• **About this task**: If a line of the material holds the string "model", please copy it.

[Start of Attachment]

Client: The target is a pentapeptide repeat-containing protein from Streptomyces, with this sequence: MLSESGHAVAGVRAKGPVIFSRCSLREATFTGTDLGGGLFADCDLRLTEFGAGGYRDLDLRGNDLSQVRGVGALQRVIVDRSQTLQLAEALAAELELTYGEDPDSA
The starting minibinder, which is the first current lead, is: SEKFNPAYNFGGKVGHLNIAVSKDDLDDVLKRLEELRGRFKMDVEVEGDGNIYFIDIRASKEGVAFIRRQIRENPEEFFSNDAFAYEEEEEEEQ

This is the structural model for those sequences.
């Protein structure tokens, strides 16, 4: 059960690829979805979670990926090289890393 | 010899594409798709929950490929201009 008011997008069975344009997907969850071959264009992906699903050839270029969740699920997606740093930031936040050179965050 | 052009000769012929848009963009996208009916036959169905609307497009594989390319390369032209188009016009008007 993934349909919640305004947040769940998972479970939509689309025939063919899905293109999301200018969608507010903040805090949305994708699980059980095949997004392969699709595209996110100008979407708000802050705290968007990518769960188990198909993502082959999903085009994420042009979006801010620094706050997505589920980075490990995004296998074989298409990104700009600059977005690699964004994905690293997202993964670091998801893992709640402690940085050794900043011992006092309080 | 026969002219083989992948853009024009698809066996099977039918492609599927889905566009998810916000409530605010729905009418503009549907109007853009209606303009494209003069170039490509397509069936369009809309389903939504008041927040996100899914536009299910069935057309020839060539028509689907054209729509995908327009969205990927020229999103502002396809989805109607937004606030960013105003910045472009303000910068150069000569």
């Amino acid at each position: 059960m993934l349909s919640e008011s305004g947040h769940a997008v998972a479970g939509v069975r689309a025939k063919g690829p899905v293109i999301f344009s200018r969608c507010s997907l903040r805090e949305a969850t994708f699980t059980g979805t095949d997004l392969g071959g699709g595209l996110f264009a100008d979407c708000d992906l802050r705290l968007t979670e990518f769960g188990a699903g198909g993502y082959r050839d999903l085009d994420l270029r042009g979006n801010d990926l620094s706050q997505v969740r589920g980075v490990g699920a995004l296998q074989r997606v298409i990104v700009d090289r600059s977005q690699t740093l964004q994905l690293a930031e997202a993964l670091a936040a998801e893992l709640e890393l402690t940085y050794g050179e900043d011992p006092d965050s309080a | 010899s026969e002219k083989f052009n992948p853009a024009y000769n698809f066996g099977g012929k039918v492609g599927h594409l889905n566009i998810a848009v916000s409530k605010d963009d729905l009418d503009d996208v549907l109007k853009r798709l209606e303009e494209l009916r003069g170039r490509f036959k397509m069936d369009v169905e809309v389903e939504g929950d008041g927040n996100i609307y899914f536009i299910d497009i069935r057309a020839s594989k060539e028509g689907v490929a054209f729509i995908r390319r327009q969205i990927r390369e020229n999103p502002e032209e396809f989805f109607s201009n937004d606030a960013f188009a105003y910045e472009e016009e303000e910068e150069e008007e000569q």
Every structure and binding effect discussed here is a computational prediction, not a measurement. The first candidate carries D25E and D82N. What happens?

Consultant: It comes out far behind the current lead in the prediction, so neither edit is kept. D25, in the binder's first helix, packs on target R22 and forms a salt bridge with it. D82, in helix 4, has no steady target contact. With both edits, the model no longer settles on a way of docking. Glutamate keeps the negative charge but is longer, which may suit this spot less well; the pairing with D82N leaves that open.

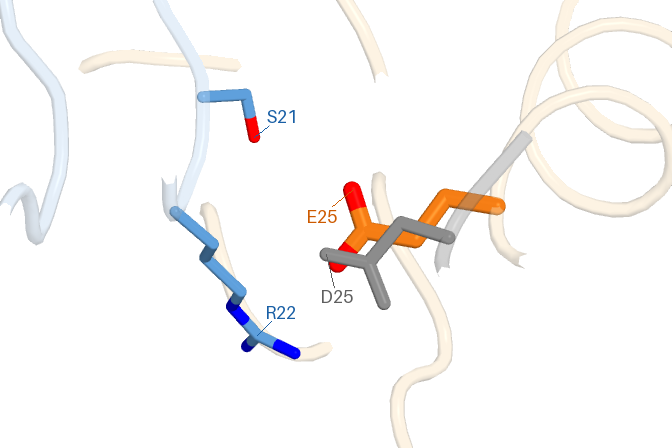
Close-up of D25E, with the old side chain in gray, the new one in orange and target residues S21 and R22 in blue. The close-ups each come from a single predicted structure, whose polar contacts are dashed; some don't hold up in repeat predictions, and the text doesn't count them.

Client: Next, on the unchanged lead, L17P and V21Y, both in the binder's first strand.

[End of Attachment]

• **Answer below**:
This is the structural model for those sequences.
Consultant: It comes out far behind the current lead in the prediction, so neither edit is kept. D25, in the binder's first helix, packs on target R22 and forms a salt bridge with it. D82, in helix 4, has no steady target contact. With both edits, the model no longer settles on a way of docking. Glutamate keeps the negative charge but is longer, which may suit this spot less well; the pairing with D82N leaves that open.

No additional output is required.